A significant highlight is Alec announcing a quirky product launch by the Philadelphia Eagles:
Alec (05:00): "The Philadelphia Eagles are selling snow from last week's playoff game against the Rams. 50 bucks for a pint. They put it in a pint container surrounded by dry ice. They'll ship it to you."
This unique offering sparks amusing skepticism from Emily and further jokes about the practicality and implications of such a product.
The hosts delve into discussions about recent movies and pop culture phenomena. Alec brings up fictional accolades attributed to "Amelia Perez," leading to confusion and humorous denial from Emily:
Alec (06:32): "Amelia Perez earned the most Oscar nominations with 13. But what's kind of cool is Demi Moore."
Emily (07:01): "There's no way one person can get 13 nominations. Oh, it's that musical murder mystery."
The conversation satirizes exaggerated achievements in the film industry, blending sarcasm with playful mockery.

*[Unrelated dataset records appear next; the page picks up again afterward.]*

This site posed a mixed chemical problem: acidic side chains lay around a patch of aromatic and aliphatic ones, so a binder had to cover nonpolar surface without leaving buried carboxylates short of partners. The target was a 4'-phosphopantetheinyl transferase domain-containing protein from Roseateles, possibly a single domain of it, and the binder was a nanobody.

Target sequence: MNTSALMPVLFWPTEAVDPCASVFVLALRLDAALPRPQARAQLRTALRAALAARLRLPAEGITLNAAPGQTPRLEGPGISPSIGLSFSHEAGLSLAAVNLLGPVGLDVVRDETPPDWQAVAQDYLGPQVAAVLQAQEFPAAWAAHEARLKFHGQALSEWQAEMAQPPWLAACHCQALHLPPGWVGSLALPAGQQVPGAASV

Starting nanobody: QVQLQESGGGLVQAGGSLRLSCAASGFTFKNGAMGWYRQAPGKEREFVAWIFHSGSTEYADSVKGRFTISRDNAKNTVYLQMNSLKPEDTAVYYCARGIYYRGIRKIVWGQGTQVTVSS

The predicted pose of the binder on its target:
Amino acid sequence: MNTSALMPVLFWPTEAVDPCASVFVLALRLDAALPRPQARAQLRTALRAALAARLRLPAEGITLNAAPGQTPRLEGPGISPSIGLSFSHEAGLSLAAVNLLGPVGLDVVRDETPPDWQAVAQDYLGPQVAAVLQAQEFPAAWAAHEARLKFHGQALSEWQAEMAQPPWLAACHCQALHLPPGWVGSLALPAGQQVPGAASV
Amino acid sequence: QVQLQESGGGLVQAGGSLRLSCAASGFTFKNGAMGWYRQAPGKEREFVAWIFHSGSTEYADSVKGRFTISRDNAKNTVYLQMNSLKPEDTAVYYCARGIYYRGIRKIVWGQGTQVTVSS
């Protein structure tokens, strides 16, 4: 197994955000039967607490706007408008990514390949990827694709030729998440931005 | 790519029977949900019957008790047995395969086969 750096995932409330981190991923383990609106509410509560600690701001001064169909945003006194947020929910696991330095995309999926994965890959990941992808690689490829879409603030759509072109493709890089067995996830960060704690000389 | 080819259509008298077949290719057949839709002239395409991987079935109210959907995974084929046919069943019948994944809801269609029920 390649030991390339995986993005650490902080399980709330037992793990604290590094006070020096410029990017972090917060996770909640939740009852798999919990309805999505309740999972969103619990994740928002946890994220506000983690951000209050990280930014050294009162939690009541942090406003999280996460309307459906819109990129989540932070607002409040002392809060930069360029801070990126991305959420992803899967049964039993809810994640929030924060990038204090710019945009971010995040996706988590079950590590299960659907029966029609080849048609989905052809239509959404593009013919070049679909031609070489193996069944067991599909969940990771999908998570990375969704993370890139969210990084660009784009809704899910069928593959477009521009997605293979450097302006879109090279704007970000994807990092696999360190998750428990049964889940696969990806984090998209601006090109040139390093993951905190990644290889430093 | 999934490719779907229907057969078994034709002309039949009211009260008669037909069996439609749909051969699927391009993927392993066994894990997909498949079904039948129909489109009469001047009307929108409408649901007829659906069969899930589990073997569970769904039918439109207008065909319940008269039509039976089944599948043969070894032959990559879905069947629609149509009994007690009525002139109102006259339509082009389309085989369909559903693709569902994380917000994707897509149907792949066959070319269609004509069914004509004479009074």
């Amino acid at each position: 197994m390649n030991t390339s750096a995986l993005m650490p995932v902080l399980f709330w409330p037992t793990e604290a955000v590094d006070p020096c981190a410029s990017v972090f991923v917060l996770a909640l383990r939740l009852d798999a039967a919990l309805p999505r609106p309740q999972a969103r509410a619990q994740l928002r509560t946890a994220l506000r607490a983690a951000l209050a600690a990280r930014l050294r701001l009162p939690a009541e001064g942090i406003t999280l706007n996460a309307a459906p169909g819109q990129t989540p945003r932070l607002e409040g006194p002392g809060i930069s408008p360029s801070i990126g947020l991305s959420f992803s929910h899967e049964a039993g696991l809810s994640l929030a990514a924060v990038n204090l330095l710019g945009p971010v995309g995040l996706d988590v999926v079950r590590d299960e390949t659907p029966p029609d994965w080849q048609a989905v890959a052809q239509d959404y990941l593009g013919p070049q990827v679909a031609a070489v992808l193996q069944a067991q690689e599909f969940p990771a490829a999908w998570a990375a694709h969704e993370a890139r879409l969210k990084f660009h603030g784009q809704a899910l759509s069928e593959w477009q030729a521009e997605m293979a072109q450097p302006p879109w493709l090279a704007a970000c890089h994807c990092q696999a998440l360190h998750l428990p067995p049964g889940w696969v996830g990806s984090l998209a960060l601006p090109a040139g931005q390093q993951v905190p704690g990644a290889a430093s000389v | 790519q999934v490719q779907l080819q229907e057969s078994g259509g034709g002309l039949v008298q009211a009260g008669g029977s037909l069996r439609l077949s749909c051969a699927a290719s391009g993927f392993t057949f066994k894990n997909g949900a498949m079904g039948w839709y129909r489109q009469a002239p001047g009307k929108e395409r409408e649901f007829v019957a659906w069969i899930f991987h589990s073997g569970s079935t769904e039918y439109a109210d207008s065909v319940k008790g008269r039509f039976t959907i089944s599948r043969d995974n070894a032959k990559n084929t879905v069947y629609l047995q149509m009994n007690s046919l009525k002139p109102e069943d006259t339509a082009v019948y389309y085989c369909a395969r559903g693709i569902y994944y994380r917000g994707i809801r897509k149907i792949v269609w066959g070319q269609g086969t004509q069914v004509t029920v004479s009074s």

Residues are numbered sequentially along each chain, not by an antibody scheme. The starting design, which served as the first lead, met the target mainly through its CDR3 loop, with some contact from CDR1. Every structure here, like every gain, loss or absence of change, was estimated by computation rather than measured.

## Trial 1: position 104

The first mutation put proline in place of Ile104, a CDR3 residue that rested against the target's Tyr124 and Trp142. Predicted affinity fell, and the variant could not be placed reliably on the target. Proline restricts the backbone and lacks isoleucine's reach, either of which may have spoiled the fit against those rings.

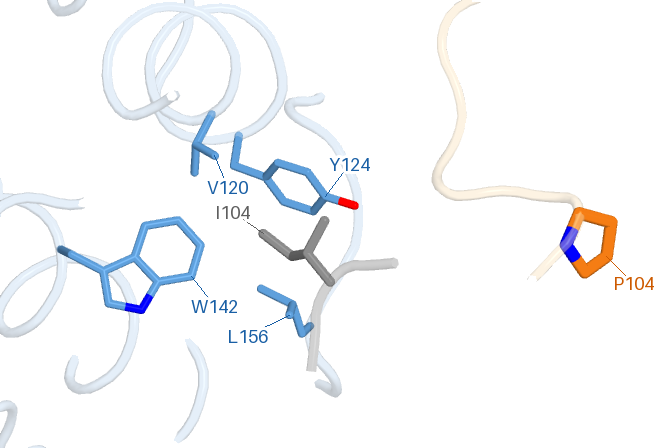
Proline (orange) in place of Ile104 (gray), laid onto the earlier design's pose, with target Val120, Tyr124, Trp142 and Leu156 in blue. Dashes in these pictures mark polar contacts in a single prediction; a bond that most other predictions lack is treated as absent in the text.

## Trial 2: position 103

A recurring theme is the celebration of birthdays, particularly Corey’s. The hosts engage in a mix of genuine well-wishes and jesting remarks about forgetting or overlooking birthdays. Emily takes a jab at Corey, reinforcing the show's signature irreverent humor:
Emily (10:31): "Man of the people, for all your bluster. You do have a heart. You bastard. We love you, Thriller."
This segment underscores the tight-knit dynamic among the hosts, balancing mockery with affectionate camaraderie.

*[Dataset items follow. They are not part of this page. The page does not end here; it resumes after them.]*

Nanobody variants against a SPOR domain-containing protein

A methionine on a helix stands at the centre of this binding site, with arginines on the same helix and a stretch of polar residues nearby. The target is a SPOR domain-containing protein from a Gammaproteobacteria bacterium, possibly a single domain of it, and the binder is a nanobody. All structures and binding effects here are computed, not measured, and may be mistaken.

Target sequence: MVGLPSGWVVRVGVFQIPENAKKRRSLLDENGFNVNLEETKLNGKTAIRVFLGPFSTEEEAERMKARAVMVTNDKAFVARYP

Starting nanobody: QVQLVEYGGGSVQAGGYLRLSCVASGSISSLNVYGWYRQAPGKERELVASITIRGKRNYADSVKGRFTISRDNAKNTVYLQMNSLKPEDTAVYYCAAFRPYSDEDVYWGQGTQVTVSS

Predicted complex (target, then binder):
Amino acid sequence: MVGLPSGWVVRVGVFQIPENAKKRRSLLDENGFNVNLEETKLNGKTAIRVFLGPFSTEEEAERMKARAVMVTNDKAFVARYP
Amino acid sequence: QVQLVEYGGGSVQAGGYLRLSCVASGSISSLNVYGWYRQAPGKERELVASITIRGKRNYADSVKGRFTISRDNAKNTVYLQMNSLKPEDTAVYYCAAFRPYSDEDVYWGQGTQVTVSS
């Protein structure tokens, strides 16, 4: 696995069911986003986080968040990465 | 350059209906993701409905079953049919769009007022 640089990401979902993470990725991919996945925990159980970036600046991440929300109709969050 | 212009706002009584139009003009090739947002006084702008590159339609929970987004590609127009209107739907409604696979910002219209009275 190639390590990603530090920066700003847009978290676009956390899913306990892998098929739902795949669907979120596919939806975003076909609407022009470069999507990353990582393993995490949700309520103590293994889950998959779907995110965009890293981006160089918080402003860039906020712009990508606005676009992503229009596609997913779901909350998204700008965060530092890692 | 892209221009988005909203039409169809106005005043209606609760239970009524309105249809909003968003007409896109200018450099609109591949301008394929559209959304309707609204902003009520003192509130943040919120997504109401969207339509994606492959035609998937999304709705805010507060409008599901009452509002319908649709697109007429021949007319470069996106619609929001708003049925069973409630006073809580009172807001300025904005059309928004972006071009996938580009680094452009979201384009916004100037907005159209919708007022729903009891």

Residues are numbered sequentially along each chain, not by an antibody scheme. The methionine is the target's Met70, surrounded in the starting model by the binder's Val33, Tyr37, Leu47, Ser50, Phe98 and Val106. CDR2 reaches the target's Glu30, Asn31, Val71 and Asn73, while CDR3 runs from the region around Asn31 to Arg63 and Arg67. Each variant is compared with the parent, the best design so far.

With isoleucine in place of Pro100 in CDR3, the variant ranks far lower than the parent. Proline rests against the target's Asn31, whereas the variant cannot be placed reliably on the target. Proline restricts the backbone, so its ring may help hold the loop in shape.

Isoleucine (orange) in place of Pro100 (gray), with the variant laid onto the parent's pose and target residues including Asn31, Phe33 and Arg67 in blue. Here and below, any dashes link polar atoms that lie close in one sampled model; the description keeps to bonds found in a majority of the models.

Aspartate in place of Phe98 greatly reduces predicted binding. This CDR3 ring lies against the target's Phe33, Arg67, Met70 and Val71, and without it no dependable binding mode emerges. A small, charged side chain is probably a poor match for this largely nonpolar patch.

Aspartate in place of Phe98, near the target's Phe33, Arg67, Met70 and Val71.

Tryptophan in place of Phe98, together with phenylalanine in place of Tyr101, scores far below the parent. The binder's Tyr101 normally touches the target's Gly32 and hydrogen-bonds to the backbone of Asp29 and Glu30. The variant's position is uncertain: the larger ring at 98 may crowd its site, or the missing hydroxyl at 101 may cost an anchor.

As the show nears its conclusion, the discussion shifts to sports, with Brady mentioning coverage of local sports teams:
Brady (12:56): "Mostly just covering NAU and ASU sports."
Furthermore, Alec highlights upcoming anniversaries in the music world:
Alec (10:14): "2025 is Motorhead's 50th anniversary. There will be things planned throughout the year, including some vinyl reissues. But no words from Lemmy."

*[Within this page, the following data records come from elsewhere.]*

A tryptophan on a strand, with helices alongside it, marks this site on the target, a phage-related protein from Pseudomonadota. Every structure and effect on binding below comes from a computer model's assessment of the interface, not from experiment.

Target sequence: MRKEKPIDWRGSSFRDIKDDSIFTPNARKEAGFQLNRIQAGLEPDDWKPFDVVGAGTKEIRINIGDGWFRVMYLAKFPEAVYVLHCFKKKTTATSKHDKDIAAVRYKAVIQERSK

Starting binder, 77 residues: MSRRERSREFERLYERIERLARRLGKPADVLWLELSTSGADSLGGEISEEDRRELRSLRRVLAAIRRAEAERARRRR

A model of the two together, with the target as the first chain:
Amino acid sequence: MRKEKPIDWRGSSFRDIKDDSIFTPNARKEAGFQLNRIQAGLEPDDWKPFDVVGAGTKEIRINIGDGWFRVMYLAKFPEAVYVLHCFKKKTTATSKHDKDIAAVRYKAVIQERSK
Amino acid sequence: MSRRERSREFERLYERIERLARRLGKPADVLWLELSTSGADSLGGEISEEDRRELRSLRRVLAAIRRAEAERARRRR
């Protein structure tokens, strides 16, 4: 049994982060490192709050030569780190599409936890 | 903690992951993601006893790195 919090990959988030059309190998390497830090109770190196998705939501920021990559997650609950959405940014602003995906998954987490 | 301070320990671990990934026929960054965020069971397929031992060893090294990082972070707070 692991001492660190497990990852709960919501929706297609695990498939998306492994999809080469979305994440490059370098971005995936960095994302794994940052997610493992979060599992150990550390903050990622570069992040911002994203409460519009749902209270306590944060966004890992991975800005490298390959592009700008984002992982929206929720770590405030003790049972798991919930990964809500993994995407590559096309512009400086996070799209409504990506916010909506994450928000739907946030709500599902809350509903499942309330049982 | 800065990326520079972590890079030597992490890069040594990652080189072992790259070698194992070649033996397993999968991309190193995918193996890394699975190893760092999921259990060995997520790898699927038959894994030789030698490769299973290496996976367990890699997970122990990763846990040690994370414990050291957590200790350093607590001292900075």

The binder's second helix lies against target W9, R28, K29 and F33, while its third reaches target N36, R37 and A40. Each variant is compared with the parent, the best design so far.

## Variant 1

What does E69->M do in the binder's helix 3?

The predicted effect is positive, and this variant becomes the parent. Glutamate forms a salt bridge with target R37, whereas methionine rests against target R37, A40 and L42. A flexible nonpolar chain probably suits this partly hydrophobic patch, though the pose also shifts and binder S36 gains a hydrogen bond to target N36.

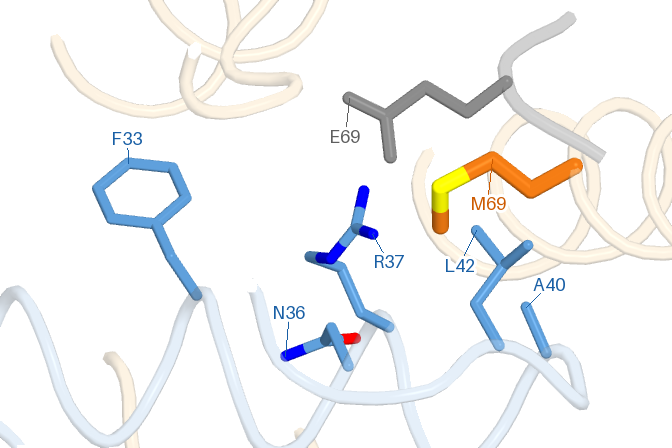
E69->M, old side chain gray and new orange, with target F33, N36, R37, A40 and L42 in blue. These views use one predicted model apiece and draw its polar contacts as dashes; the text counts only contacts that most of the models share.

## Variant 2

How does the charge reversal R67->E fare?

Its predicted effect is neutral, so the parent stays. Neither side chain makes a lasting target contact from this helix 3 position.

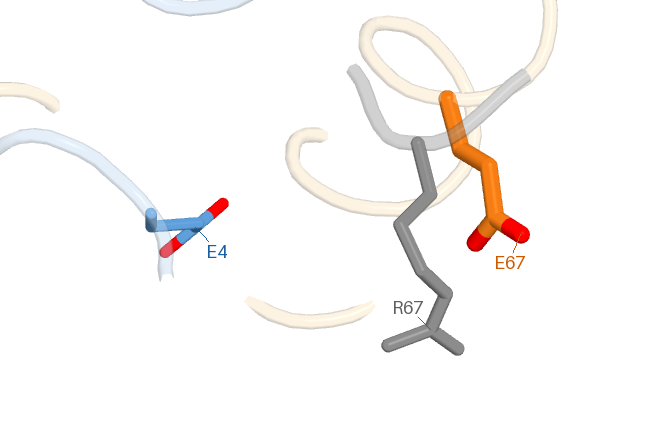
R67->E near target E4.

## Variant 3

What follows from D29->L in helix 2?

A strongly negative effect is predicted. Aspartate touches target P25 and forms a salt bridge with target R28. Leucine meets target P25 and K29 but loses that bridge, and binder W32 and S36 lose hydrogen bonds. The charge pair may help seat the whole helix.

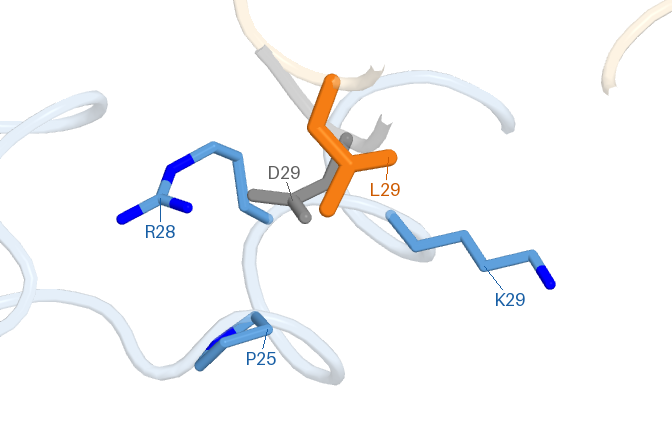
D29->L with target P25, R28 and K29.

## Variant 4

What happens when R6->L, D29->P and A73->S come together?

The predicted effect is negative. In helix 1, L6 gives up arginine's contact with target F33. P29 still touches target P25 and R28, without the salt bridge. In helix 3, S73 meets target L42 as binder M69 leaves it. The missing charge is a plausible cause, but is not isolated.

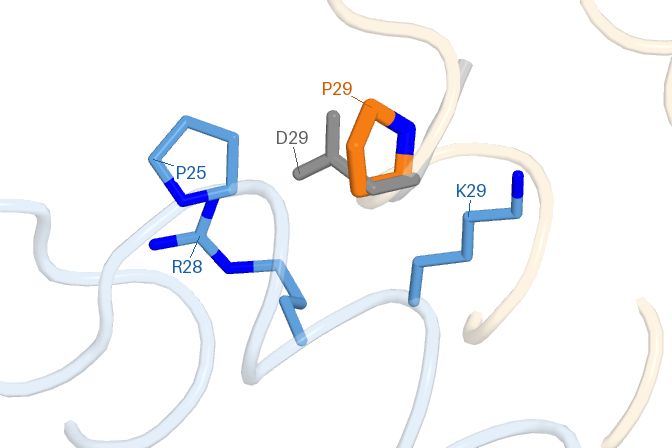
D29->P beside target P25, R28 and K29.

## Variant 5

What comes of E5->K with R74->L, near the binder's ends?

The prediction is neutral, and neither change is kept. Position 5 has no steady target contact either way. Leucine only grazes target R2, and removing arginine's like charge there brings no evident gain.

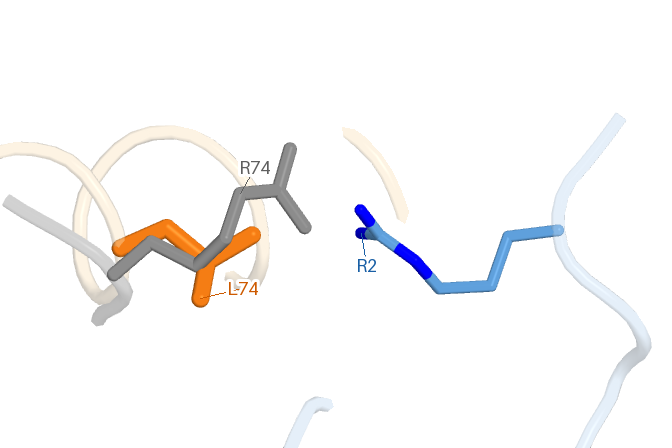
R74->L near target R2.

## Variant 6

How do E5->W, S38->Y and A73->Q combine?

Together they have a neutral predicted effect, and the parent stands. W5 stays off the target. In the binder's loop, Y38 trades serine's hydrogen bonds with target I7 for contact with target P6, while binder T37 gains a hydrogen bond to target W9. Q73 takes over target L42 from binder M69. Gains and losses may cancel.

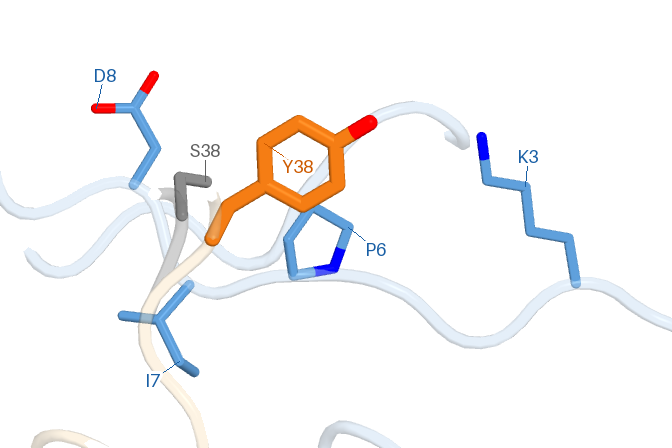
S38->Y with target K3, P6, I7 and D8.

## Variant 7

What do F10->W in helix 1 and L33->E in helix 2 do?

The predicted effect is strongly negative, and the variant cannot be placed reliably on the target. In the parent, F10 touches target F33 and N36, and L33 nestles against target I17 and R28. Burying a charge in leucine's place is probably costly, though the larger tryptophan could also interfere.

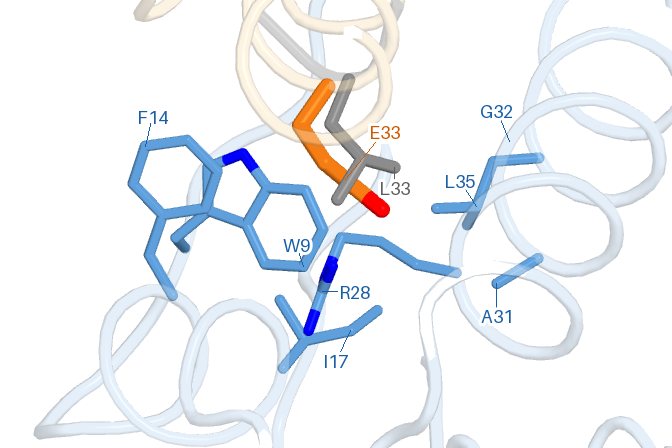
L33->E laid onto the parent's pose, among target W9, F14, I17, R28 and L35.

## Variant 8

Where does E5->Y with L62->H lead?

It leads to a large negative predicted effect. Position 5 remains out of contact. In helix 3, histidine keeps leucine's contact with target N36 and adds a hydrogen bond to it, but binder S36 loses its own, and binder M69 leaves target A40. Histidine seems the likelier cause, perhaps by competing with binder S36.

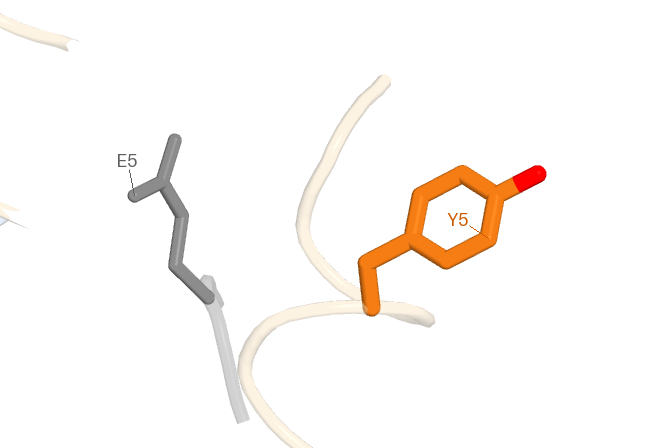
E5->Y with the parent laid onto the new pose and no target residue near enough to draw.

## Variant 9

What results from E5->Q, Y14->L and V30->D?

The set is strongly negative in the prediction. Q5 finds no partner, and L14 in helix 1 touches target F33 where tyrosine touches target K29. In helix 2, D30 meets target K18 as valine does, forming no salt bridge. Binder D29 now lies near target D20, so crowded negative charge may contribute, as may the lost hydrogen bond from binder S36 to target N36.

This segment provides listeners with insights into current sports events and upcoming cultural milestones, enhancing the show's informative aspect.
The episode wraps up with a promotional segment for Hooters, detailing their game day specials:
Thriller (14:11): "College hoops are here, and there's no better place to catch the action than Hooters. Fuel up with a baller bundle. 10 boneless wings, crispy fries, dressing, and a fountain drink starting at just $9.99."
The hosts bid farewell to listeners, maintaining an upbeat and engaging atmosphere until the next show.
John Holmberg (00:00): "Get out to the Tempe Improv on the east side to see Paul Versey on Thursday and Beth Stelling Friday, Saturday, and Sunday."
Emily (05:19): "I used to work for them, dragging their feet on Corey's birthday."
Alec (05:00): "The Philadelphia Eagles are selling snow from last week's playoff game against the Rams. 50 bucks for a pint."
Emily (07:22): "The movie's really good. It's a ham-handed message about, you know, beauty in the world and how we overdo, you know, it's a Kardashians knock because they're like, look, you can try to recapture your youth with surgery and serums and all sorts of stuff, but eventually you're gonna turn into a monster and then it gets real goofy at the end."
Thriller (14:11): "College hoops are here, and there's no better place to catch the action than Hooters."
This episode of Holmberg's Morning Sickness exemplifies the show's blend of humor, local entertainment news, and dynamic host interactions. From promoting local comedy acts to engaging in playful banter and discussing unique sports merchandise, the hosts maintain an entertaining and relatable atmosphere. Notable segments, such as the unconventional "Philly Selling Snow" and the ongoing birthday jokes, highlight the show's ability to mix content seamlessly, ensuring listeners are both informed and amused throughout the broadcast.